Les futurs époux ont saisi le juge des référés du tribunal administratif de Dijon en vue d’obtenir la suspension des décisions prises par le maire. Ils ont reproché à ces actes pris sur le fondement des pouvoirs de police du maire, de violer leur liberté d’aller et venir et leur liberté de se marier. De plus, ils ont avancé, au regard de la circulaire du 13 juin 2013 du ministre de l’intérieur et de l’article 175-2 du Code civil, qu’un maire ne peut pas reporter la date de célébration d’un mariage. En effet, cet article énonce que seul le Procureur de la République peut s’opposer au mariage de deux individus ou décider qu’il sera sursis à sa célébration.
Le juge des référés du tribunal administratif de Dijon leur avait donné raison au motif que le maire ne justifiait d’aucun risque de trouble à l’ordre public lié à la célébration du mariage.
A l’inverse, le juge des référés du Conseil d’Etat a considéré que les décisions en question ne portaient pas une atteinte disproportionnée à la liberté fondamentale du mariage et à la liberté fondamentale d’aller et venir.
En effet, le Conseil d’État a relevé que le maire d’Autun démontrait devant lui l’existence de risques avérés de trouble à l’ordre public. Dans un premier temps, lors de la réunion préparatoire au mariage tenue le 18 mai 2024, des échanges « particulièrement tendus » avaient eu lieu entre les futurs époux et le maire. Ensuite, le maire d’Autun a établi que des infractions au Code de la route avaient été commises par des voitures de sport et de collection durant le mariage du cousin de la mariée en septembre 2023. Enfin, plusieurs incendies volontaires de véhicules avaient été commis dans la nuit du 18 au 19 mai 2024, soit juste après ladite réunion, permettant ainsi au maire de justifier le report de la date de la célébration du mariage.
Cette décision consacre, pour la première fois, en référé, la possibilité pour un maire de reporter la date de la célébration d’un mariage.
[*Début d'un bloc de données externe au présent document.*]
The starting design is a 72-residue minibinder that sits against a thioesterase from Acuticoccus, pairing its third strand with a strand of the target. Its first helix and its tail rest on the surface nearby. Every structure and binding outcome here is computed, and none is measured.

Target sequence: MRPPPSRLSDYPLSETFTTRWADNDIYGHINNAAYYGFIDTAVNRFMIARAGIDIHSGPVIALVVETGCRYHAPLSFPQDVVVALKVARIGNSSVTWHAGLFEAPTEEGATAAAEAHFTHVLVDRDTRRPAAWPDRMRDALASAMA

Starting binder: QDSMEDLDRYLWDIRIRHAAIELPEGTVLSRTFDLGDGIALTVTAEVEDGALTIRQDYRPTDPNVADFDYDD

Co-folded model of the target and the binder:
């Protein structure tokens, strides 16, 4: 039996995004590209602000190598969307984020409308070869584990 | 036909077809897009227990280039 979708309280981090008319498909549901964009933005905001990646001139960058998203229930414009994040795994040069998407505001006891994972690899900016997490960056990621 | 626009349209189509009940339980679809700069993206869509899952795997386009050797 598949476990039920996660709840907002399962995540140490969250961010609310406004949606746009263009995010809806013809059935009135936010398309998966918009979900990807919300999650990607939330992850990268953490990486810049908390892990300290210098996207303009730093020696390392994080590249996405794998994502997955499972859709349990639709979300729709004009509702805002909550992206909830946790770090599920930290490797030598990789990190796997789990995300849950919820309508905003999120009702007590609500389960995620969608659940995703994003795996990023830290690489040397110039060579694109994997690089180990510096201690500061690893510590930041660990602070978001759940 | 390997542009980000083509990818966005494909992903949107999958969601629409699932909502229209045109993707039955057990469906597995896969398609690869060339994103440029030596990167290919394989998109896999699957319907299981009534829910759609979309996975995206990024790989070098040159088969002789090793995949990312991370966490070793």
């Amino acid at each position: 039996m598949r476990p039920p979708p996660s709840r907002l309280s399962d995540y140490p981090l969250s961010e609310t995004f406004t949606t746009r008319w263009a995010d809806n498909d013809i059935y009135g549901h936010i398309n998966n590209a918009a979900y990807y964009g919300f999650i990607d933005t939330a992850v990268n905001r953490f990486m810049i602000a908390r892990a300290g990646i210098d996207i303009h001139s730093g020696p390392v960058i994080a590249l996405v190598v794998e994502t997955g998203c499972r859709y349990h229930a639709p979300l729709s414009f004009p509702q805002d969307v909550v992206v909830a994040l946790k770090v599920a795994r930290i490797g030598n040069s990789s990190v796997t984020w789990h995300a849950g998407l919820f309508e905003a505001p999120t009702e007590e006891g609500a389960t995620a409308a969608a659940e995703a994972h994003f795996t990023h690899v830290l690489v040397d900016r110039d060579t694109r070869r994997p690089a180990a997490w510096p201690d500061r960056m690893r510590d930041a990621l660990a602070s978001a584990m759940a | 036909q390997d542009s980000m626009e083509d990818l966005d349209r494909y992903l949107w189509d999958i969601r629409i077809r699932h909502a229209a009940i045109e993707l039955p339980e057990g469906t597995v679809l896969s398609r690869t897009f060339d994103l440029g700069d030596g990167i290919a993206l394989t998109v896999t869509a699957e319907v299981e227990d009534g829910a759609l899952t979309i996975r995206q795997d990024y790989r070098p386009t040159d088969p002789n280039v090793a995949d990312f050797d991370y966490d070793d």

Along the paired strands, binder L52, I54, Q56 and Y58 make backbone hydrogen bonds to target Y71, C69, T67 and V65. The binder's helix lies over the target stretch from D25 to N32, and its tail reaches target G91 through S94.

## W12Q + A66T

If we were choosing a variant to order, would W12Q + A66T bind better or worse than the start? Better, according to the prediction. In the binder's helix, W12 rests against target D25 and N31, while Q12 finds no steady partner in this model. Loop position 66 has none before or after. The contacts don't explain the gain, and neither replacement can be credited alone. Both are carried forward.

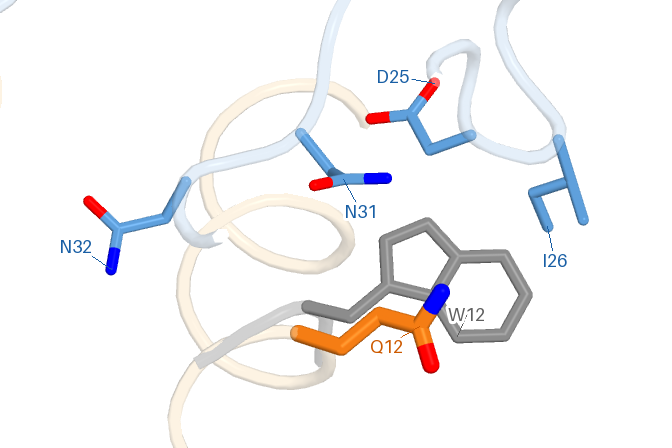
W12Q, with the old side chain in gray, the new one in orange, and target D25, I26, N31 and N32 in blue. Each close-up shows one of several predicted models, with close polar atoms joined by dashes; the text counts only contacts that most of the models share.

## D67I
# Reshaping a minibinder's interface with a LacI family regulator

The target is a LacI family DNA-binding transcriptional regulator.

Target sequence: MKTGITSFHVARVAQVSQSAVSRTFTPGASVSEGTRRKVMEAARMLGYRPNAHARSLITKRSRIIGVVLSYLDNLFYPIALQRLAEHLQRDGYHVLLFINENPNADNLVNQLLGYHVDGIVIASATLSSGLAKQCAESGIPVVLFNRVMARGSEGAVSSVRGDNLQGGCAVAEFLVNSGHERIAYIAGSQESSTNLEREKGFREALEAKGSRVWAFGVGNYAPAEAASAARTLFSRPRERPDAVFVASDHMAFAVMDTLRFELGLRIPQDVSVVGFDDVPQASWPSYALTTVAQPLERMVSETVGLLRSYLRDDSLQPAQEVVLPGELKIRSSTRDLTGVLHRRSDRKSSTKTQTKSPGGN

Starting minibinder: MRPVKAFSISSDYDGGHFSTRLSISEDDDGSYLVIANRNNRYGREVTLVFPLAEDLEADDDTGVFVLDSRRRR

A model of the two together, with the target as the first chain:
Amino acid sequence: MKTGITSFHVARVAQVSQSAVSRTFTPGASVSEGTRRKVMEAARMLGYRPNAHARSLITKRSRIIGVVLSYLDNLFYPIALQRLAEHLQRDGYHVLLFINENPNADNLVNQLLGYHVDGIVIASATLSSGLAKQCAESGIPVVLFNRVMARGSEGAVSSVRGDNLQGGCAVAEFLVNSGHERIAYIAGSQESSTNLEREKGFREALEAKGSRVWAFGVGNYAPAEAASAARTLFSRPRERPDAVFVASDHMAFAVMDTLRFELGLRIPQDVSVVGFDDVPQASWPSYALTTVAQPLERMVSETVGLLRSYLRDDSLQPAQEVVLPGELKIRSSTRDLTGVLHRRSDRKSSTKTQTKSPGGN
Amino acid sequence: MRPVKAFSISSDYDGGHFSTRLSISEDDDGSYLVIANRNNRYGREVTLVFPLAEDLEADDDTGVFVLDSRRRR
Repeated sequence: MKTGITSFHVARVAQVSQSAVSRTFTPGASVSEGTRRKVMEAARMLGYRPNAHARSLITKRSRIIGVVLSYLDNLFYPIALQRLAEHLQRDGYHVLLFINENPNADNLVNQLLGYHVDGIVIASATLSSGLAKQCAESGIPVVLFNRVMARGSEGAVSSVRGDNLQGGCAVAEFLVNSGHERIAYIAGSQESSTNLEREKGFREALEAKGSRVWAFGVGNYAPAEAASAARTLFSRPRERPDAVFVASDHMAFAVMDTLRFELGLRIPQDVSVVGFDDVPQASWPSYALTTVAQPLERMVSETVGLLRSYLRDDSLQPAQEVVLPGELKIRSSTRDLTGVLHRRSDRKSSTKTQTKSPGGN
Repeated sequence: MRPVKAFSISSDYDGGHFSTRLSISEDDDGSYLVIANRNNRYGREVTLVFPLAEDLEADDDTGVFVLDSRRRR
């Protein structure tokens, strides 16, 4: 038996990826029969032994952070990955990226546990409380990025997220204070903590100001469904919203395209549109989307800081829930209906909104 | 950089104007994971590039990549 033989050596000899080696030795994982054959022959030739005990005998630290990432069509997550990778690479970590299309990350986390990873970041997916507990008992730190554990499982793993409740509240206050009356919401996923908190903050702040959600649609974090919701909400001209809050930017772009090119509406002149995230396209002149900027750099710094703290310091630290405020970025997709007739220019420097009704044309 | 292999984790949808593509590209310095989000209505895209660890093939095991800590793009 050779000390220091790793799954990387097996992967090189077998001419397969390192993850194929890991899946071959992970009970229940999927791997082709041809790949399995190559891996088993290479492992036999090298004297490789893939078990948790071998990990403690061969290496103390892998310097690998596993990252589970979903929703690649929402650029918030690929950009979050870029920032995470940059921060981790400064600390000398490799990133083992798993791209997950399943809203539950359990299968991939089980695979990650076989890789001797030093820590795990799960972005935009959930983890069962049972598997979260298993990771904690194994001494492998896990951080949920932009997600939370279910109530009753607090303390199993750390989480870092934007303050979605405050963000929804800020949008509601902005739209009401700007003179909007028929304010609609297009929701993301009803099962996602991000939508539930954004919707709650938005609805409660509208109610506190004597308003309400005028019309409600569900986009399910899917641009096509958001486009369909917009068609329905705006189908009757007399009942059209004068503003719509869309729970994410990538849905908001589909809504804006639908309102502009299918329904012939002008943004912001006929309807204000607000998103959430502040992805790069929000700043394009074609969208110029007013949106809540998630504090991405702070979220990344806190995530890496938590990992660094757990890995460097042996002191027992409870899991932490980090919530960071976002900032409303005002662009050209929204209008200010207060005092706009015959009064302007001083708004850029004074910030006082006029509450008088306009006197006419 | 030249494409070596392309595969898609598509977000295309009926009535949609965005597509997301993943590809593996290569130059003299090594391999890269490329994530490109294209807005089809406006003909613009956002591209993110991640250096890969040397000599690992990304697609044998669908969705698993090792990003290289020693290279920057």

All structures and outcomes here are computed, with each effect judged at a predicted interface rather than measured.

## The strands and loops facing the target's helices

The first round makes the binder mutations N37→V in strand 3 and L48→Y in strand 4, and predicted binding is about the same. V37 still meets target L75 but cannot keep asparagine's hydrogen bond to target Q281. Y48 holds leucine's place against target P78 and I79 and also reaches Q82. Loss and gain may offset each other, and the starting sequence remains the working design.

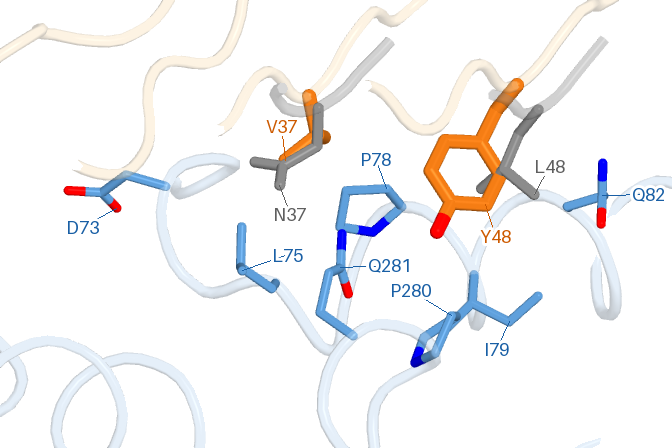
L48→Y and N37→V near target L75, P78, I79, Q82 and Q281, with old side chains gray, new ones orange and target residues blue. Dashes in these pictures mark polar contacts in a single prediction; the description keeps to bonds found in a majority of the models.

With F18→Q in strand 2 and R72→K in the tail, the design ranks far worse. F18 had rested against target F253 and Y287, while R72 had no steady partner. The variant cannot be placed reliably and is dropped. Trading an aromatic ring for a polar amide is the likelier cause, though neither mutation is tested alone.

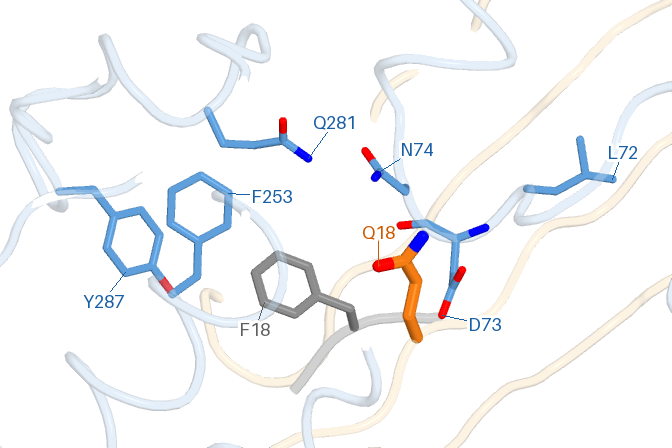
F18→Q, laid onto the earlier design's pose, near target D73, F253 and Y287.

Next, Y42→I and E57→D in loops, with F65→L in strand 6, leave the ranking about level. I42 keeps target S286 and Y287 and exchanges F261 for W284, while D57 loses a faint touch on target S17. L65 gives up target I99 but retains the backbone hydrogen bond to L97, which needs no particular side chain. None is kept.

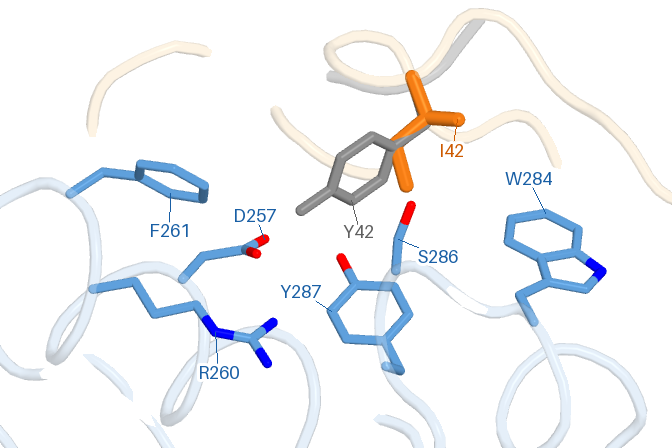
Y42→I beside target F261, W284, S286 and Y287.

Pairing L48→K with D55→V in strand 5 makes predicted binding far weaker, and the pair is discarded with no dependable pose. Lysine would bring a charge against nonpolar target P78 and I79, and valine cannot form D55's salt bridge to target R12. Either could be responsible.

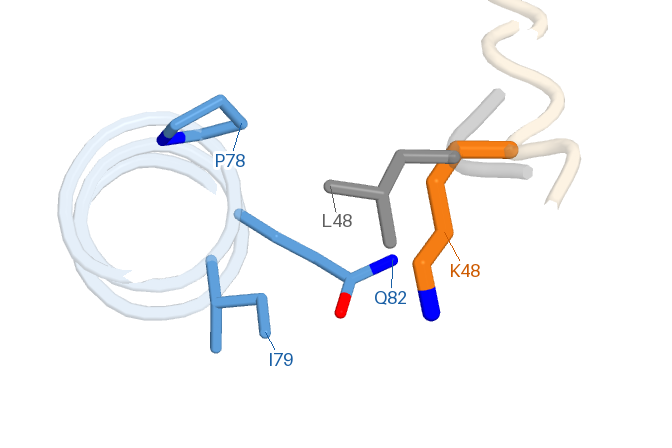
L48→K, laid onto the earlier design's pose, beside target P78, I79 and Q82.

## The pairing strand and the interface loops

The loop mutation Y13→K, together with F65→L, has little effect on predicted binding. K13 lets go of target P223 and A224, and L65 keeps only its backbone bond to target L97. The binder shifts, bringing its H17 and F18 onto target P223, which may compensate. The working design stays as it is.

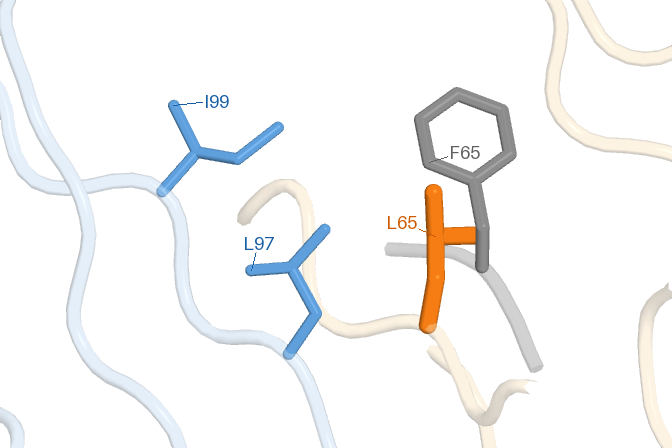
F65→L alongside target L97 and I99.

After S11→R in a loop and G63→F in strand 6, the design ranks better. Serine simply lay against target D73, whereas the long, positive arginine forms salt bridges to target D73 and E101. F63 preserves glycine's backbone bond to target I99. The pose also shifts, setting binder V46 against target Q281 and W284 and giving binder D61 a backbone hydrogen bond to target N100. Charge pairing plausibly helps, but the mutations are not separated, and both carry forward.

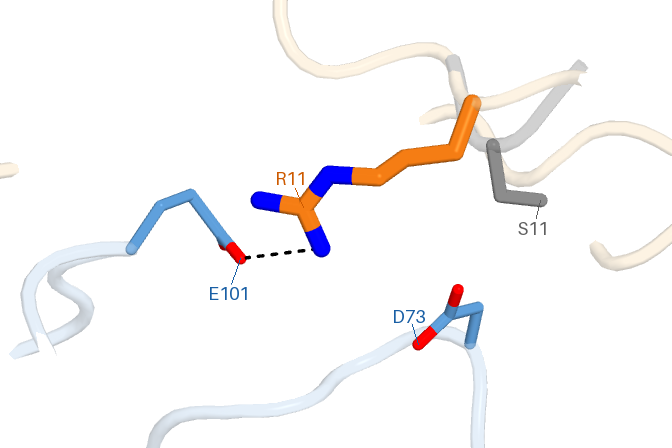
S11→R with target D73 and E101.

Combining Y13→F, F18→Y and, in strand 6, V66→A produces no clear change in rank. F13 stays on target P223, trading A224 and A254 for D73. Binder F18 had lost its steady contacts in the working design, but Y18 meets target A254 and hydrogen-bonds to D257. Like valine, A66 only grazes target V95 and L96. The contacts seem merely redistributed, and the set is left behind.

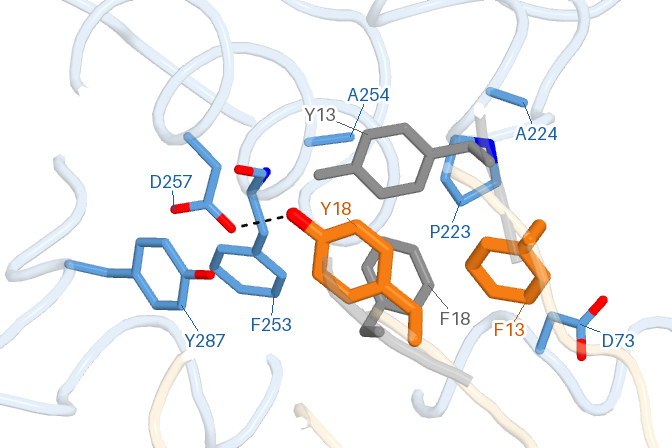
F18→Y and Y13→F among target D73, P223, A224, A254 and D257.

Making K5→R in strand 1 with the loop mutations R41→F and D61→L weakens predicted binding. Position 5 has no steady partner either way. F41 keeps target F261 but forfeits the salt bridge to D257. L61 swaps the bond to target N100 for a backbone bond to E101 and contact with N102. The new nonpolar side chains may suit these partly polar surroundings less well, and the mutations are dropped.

Il en résulte que l’interdiction faite au maire de s’opposer à la célébration du mariage sur le fondement de l’article 175-2 du Code civil et de la circulaire du 13 juin 2013 du ministre de l’intérieur ne s’applique que lorsqu’est en cause la légalité du mariage en question. A l’inverse, lorsque cette légalité n’est pas discutée par le maire mais qu’il constate que sa célébration peut causer un trouble à l’ordre public, ses pouvoirs de police lui permettent de reporter la date de célébration du mariage.
Il devra pour cela cependant justifier concrètement les circonstances particulières faisant craindre un tel trouble.